50 years remembered
CORONA DEL MAR — Her father’s green and white Cadillac drove them to the Community Church on their wedding day 50 years ago. But on Friday, a white limousine took Constance “Joyce” and Laurie Delacy back to the place where they first said “I do.”
The white church on Heliotrope Avenue, nestled among the single-family homes, has a steeple that peeks out over the street’s trees.
On Friday, about 10 members of the Delacy-Happ clan huddled around the altar where Joyce, 77, and Laurie, 78, first said their vows. This time, everyone was there to commemorate the duo’s five decades together.
Just about the time the clock struck 11 a.m., the time they were first married, the two kissed. The couple were then joined by their three children — twins Sue Delacy and Sharon Hayden, 47, and son Steve Delacy, 44 — as well as other family members and their 43-year-old nephew who lives in New York.
“I couldn’t miss this kind of celebration,” said nephew Scott Pfeiffer, who remembers putting on skits for his favorite aunt and uncle.
Joyce’s brother, Doug Happ, 70, was serving in the military in Biloxi, Miss., at the time the two were married. Friday was the first time he set foot in the church; he called the experience “very cool.”

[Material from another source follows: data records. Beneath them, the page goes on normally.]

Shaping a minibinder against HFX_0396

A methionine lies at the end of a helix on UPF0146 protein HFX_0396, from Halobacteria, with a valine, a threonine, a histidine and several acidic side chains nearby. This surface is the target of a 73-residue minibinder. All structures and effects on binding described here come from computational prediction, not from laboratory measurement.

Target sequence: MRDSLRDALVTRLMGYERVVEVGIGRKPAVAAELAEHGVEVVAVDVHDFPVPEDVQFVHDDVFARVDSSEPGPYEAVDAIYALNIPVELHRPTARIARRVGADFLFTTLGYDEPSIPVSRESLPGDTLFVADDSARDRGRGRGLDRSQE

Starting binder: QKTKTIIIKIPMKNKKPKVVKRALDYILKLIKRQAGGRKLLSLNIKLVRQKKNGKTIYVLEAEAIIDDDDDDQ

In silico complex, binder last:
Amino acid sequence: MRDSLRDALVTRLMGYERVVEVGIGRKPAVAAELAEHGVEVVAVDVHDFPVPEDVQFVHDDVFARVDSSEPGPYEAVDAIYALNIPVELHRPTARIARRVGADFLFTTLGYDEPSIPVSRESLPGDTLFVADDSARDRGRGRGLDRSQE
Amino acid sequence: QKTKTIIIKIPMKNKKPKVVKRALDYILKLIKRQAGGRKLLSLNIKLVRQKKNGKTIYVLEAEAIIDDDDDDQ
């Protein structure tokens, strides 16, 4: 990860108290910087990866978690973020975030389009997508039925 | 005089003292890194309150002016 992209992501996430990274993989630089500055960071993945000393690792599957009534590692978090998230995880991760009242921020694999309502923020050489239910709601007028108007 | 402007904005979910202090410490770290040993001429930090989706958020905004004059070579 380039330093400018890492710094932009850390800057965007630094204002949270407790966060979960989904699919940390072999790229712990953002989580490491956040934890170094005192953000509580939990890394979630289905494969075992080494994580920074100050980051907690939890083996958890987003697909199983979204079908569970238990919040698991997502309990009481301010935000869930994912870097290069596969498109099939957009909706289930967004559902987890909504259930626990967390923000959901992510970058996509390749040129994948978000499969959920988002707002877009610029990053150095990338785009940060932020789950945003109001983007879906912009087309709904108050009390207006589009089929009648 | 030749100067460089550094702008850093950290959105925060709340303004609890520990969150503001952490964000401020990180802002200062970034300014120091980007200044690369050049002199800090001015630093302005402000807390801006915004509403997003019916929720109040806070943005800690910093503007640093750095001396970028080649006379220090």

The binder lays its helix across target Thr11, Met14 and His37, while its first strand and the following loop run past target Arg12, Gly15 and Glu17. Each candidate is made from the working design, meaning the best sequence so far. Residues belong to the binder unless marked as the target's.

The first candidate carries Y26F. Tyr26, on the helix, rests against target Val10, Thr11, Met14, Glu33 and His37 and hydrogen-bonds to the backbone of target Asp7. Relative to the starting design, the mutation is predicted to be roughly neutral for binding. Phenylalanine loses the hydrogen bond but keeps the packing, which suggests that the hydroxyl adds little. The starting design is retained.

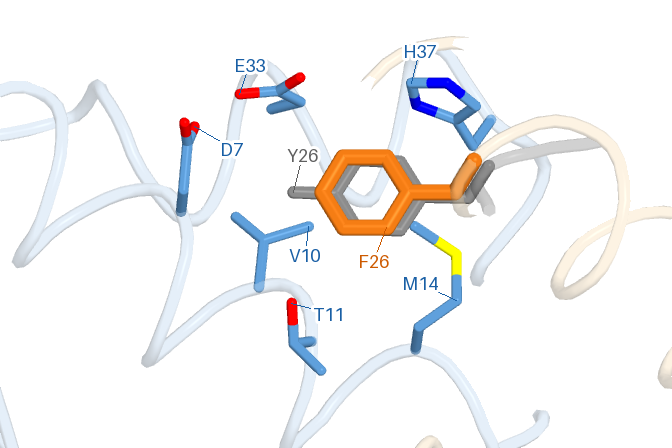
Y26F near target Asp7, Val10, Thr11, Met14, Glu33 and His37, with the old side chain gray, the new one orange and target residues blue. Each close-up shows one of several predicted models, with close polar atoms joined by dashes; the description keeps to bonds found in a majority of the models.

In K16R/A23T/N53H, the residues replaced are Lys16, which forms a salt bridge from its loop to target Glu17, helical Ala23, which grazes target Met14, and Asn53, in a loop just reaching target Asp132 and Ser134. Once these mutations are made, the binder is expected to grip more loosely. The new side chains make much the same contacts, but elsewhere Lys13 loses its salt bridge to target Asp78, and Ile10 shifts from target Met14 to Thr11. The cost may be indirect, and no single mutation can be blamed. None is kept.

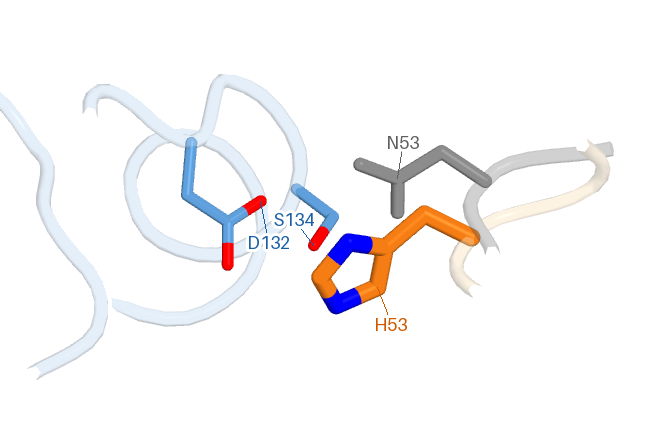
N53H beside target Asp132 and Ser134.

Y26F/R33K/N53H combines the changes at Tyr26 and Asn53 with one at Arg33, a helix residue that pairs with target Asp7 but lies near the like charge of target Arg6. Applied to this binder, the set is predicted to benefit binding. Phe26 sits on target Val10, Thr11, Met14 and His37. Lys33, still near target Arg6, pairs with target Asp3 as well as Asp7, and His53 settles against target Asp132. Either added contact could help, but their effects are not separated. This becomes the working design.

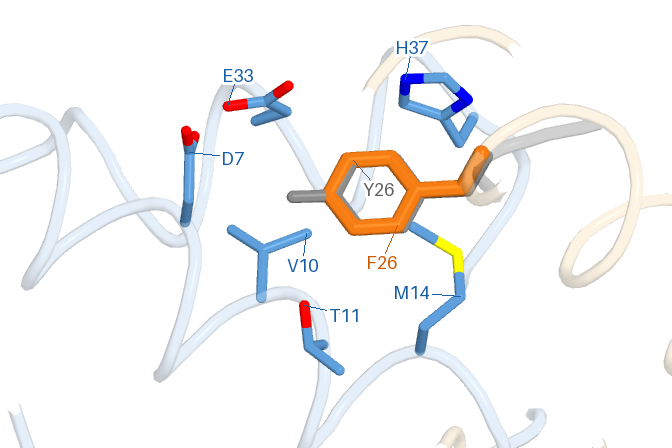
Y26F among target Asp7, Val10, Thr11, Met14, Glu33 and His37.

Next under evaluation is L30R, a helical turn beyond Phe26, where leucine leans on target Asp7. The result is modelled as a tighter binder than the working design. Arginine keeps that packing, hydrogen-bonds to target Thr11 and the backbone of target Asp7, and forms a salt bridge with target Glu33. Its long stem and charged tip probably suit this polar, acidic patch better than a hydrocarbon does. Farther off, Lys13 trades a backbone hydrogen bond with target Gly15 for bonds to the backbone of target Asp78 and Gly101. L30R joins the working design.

Happ and his wife are nine years shy of celebrating their own golden anniversary. He said he remembers throwing his sister and brother-in-law a party — “big doings,” he said — at his Redondo Beach home for their 25th anniversary.

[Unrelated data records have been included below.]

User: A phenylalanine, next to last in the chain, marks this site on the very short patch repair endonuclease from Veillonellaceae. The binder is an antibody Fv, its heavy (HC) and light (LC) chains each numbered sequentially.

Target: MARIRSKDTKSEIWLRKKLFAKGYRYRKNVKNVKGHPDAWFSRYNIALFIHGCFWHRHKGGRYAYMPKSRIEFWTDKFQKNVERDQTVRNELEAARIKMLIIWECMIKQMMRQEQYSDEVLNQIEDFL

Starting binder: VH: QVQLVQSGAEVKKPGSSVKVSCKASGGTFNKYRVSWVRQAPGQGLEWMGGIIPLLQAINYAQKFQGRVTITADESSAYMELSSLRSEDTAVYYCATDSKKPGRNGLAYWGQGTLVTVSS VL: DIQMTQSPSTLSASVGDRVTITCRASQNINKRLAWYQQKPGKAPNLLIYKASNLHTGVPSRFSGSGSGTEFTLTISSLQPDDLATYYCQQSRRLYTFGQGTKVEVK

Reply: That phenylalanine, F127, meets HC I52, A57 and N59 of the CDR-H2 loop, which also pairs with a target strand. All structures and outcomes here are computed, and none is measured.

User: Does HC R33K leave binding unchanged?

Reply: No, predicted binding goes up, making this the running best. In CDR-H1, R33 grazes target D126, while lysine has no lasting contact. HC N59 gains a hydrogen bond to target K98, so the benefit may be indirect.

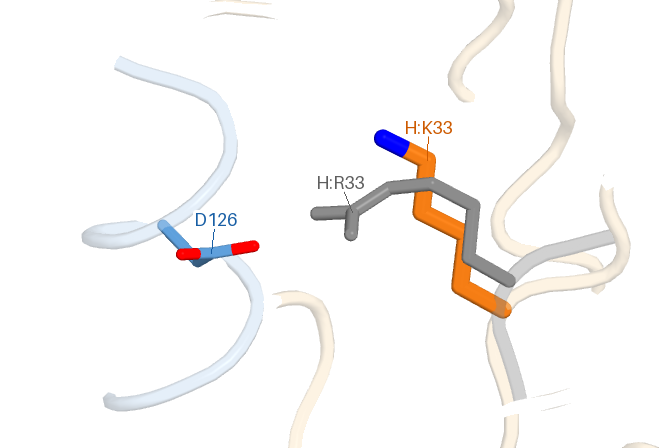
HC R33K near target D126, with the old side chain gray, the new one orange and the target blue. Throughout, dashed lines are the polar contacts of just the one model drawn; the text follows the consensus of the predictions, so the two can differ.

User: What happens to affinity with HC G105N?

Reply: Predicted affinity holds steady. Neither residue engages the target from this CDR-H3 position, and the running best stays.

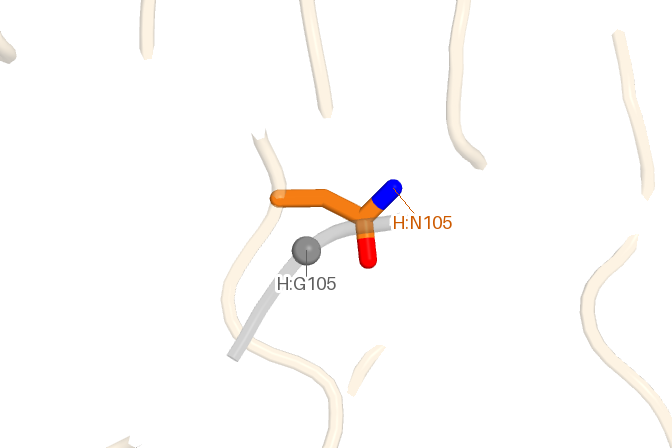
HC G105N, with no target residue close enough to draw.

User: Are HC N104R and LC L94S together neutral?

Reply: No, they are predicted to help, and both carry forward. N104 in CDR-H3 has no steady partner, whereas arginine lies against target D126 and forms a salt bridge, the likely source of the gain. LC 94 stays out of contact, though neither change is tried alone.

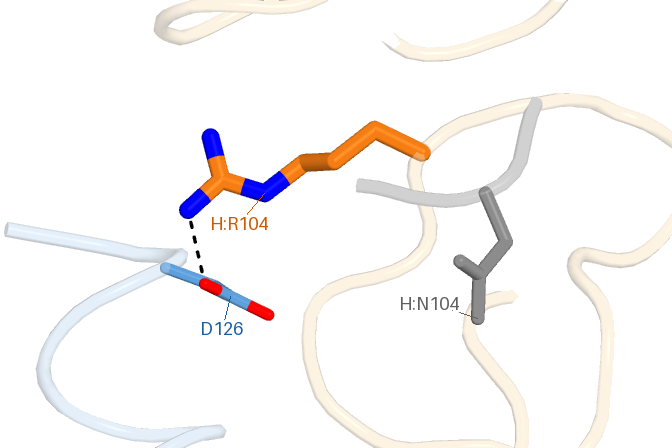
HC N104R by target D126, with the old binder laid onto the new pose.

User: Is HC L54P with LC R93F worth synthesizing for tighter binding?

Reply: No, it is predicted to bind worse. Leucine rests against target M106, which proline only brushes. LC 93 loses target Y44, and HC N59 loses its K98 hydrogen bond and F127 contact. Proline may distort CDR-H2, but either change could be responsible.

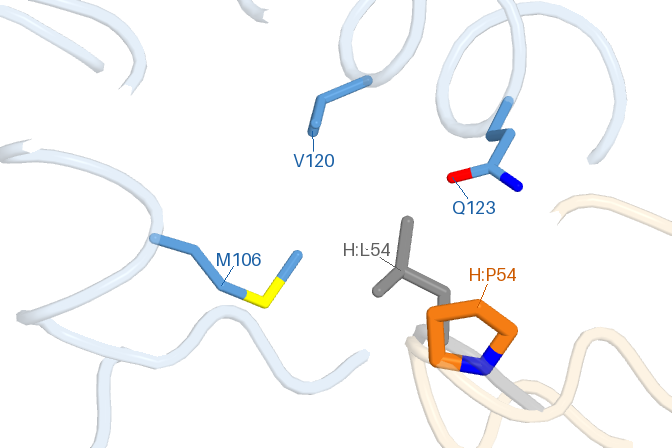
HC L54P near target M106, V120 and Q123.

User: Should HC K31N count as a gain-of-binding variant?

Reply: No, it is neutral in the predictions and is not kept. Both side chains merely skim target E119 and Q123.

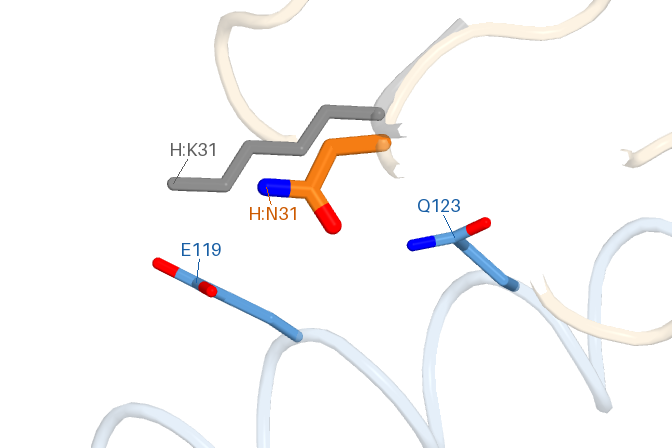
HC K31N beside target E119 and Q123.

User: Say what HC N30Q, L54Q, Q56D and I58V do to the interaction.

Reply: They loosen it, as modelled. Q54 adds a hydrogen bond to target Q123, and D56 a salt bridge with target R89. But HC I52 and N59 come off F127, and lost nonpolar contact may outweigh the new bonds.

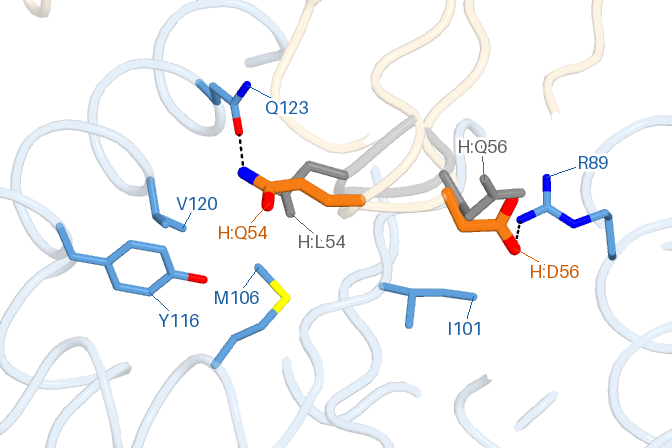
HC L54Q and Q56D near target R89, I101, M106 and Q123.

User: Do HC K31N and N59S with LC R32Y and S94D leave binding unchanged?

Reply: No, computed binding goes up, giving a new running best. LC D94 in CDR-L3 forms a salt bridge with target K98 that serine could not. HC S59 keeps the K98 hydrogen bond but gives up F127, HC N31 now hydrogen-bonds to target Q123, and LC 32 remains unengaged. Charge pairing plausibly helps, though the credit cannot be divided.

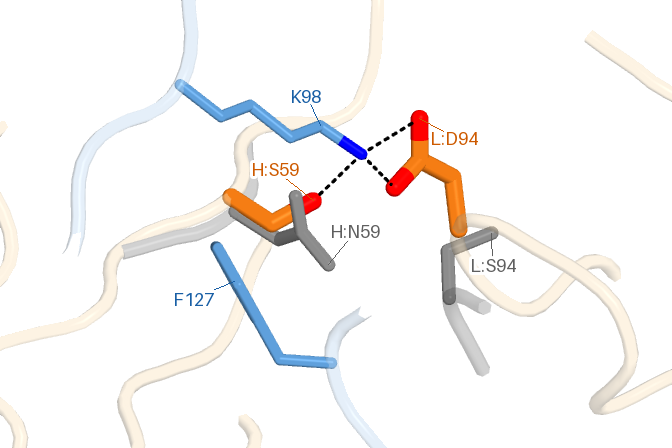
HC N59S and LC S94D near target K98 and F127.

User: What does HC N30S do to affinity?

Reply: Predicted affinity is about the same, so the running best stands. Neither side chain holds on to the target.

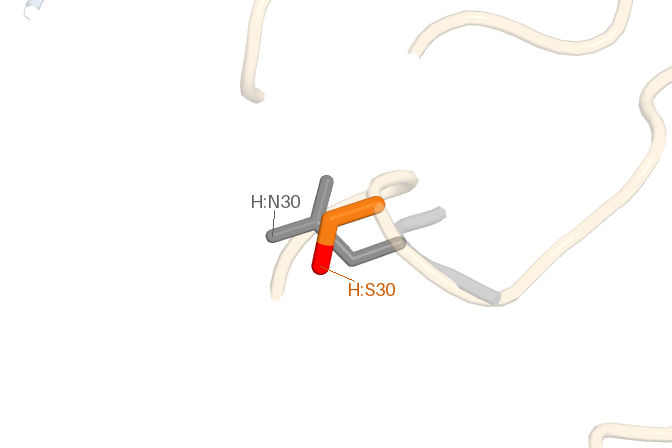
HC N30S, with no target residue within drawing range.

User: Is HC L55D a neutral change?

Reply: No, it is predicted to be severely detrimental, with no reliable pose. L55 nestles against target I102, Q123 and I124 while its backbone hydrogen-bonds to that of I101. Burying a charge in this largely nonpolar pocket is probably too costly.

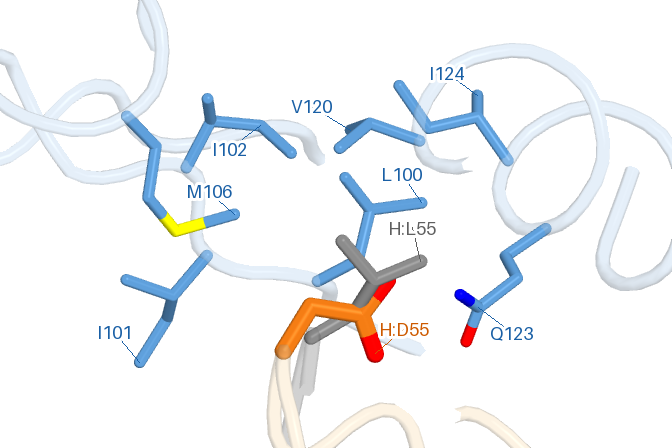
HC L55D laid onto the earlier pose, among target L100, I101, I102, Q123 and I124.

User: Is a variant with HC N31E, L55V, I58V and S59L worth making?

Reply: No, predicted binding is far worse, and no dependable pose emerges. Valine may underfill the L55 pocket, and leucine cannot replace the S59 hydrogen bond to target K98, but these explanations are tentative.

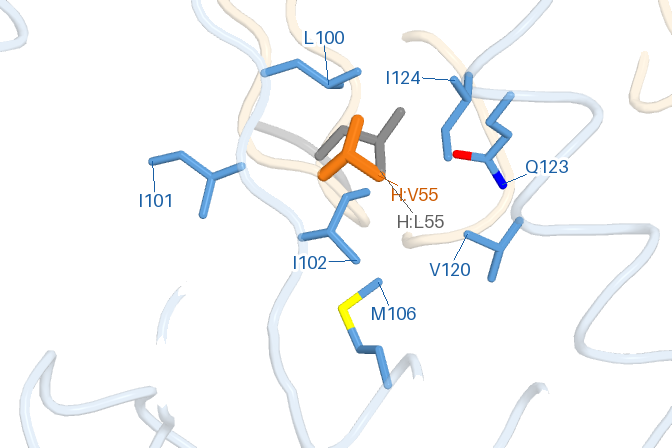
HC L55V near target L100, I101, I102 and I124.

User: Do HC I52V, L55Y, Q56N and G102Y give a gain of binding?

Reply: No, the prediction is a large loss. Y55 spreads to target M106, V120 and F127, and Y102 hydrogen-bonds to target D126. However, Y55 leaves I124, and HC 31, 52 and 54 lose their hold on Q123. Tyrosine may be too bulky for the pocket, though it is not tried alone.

The couple nearly missed their fated meeting more than five decades ago because Laurie initially was going to stay home to watch “Perry Mason” instead of attending a Corona del Mar party.

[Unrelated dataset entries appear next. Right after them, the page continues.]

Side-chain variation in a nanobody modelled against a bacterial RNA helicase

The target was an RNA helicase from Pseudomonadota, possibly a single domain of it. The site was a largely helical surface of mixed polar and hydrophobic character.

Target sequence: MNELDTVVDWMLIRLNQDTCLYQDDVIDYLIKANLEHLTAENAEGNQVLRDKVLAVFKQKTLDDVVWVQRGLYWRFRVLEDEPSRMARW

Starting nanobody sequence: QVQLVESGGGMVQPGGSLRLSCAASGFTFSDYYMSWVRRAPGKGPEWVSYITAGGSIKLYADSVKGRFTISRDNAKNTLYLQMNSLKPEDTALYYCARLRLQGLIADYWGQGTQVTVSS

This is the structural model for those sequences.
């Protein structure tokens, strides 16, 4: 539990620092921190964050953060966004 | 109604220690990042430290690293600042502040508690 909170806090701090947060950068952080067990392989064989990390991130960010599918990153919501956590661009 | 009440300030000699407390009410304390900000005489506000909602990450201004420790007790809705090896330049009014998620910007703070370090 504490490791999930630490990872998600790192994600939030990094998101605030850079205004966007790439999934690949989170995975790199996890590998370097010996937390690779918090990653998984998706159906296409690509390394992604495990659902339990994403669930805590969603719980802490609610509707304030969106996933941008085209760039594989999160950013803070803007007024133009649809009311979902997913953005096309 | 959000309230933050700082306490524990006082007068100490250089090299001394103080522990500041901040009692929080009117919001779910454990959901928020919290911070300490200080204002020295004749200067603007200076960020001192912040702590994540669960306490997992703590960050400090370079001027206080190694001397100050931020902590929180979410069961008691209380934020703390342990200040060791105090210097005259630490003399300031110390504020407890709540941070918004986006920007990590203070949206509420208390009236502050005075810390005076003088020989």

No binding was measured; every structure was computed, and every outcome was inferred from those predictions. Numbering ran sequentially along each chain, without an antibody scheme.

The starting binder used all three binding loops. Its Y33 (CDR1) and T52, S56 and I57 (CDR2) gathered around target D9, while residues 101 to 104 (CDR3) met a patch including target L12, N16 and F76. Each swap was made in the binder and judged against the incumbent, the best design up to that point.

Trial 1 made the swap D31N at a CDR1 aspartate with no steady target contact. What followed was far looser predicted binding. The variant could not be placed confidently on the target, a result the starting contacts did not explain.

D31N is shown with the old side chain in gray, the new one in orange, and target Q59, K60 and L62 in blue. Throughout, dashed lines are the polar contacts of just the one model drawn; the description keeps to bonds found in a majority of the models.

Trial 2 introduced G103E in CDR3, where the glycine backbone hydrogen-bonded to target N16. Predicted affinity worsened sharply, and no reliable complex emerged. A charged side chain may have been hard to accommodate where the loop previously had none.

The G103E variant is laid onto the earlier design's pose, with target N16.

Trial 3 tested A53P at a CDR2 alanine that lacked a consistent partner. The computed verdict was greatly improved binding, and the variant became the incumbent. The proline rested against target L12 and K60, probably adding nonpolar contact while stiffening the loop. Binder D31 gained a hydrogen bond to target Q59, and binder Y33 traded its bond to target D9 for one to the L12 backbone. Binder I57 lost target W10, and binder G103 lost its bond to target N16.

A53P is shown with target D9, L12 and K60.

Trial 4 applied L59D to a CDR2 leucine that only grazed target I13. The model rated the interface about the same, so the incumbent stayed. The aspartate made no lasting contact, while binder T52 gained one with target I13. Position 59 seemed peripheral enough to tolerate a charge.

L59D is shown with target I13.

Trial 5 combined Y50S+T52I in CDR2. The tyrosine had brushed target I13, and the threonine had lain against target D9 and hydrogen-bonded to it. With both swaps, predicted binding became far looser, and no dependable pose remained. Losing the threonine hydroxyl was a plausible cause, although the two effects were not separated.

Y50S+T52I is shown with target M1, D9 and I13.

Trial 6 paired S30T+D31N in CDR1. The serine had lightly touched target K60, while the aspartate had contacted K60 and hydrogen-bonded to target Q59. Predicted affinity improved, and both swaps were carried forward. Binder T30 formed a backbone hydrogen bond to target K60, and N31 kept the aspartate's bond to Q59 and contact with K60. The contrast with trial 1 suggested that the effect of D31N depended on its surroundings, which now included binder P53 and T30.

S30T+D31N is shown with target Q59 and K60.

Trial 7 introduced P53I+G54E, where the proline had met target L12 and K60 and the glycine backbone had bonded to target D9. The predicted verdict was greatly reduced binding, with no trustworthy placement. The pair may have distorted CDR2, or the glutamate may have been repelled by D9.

“About halfway through [the show] I decided ,’Oh, hell, I’ll go to the party,’” Laurie said.
On a trip from Tijuana to watch the bullfights — he liked them, she hated them — the two began to bicker after getting lost in “the middle of nowhere.” Laurie told Joyce, “Look, if we’re going to be arguing like this, we might as well be married.”
The two were wed soon after.
Asked whether in 50 years of marriage if the two ever considered splitting, Joyce joked: “No divorce. But murder, yes.”
The couple’s 50th anniversary coincides with Nov. 11, 2011 — or 11-11-11. The number appears repeatedly on their special date, including the time the duo was hitched (11 a.m.) and the address of the church (at 611 Heliotrope Ave.). The numerological significance is a coincidence, Joyce said, although there may have been some good fortune involved in their decades-long success.
“Well, we lasted 50 years, so that must be good luck,” Joyce said. “I guess we were suited for each other. It went very fast … so we must have been having a good time.”